In the 1950’s, after years of abuse and numerous scandals, Congress enacted a series of laws to prevent for-profit schools from taking advantage of the GI Bill benefits offered to veterans. Among the changes was the conflict of interest rule the VA is currently working to change, despite the fact that the history of for-profit schools targeting veterans for their GI Bill funding is long, documented and still prevalent.
This isn’t the VA’s first attempt to weaken the conflict of interest rule. A 2017 proposal, which would have issued a blanket waiver to all employees so they didn’t have to comply with the law, garnered swift and strong backlash from veterans organizations and government watchdogs, including CLC.
Under the new revised proposal, employees must apply for a waiver from the prohibition. While this is an improvement on the originally proposed blanket waivers, for most employees the waiver will still be automatically granted. For other employees—specifically, employees performing one of six duties relating to GI Bill and education oversight, like inspecting educational institutions—the waiver won’t be granted automatically. But the VA has not identified any criteria for how requests from these employees ought to be evaluated.
Without a standard for evaluating waiver requests from employees performing these critical duties, the new plan will result in an arbitrary and capricious process, and will be unlikely to properly prevent conflicts of interest among VA employees. Furthermore, the VA should not be approving any waivers automatically.
That’s why CLC and other organizations have proposed a set of criteria the VA should use in evaluating waiver requests. These criteria will prevent corruption and protect veterans by strictly limiting the waivers granted to employees in positions of power over GI Bill administration. Likewise, the letter proposes rules to govern the granting of waivers to all other employees, ensuring that the VA only grants waivers when the interaction truly poses no threat of conflict.
The letter also addresses a procedural flaw in the VA’s revised proposal: the VA attempts to bypass a statutory public hearing requirement by substituting a hearing with online comments. But only an oral hearing satisfies the law and gives the public the transparency they deserve.
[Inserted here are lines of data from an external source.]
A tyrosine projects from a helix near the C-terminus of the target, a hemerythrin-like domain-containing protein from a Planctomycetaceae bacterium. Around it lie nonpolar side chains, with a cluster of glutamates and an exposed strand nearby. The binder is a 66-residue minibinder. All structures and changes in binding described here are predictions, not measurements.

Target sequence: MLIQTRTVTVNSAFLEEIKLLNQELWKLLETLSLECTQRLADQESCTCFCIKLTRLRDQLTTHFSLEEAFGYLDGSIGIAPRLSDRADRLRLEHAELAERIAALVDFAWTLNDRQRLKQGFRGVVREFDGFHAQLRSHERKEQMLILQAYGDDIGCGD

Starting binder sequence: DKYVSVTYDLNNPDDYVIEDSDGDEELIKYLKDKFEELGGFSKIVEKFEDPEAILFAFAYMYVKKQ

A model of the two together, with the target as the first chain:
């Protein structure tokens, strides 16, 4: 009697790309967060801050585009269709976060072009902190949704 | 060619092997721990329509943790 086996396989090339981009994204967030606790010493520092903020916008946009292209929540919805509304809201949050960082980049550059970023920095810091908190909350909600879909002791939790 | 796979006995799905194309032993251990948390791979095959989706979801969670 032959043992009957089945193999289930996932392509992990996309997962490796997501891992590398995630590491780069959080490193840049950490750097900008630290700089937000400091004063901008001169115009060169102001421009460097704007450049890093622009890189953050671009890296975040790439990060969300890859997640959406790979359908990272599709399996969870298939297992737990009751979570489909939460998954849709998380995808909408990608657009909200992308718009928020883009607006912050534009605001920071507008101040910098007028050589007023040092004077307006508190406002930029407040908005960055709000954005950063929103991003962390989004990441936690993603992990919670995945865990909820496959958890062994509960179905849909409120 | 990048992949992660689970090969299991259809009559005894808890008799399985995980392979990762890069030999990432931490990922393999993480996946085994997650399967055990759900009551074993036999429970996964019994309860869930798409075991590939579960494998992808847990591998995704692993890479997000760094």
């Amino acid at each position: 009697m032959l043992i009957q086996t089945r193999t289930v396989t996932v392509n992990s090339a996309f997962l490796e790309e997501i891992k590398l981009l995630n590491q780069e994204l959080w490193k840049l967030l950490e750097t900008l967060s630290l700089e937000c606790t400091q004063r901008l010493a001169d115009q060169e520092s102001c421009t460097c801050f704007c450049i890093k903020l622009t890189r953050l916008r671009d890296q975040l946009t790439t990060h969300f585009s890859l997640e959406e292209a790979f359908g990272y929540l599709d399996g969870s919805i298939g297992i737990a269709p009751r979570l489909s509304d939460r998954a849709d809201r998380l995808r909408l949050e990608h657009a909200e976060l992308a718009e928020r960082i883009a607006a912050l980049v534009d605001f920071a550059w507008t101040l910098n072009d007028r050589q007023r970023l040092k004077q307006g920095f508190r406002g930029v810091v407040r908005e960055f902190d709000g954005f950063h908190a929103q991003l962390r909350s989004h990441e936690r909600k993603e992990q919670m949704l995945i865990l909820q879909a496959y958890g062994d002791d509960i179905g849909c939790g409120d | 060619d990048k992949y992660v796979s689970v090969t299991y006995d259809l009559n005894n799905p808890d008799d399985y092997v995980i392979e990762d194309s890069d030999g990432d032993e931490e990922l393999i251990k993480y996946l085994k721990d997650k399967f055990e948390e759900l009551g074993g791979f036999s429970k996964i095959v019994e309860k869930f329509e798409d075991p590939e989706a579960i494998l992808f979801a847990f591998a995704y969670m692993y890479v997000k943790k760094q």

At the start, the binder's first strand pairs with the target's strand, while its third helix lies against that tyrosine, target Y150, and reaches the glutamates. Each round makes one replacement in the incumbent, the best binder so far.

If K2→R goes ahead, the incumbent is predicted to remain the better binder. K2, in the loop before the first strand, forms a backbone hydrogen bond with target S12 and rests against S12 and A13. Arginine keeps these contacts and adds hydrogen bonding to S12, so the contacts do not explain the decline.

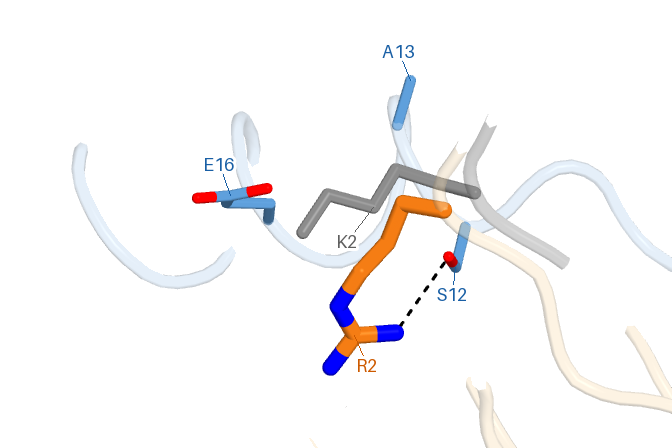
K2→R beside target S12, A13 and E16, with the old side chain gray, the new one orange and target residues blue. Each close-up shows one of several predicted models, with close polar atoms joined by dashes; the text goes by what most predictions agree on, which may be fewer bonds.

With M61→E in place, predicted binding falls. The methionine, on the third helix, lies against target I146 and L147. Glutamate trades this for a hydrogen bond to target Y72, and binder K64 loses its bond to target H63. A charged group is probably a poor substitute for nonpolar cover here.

Combined with the fact that the VA has also failed to comply with a nearly-year old Inspector General request that they train their employees on conflicts of interest, the VA’s revised proposal is a recipe for disaster. Not only is the VA proposing to weaken one of its rules preventing conflicts of interest—the VA hasn’t made it possible for its employees to identify exactly what conflicts are so that they can be avoided.
Congress prohibited VA employees from financial entanglements with the for-profit education industry for a reason. For-profit schools have a troubled history, and reap unique financial benefits from veteran students, whose GI bill funding allows the schools to access more federal funds than otherwise allowed. If the VA alters this prohibition without taking the necessary precautions, VA employees may be manipulated or pressured into steering veterans to for-profit schools—putting veterans at risk. In order to prevent conflicts of interest, keep veterans safe, and protect taxpayer dollars, the VA should adopt the recommendations that CLC and other signatories have laid out in their letter.
CLC and other organizations will meet with the VA in early August to discuss these concerns.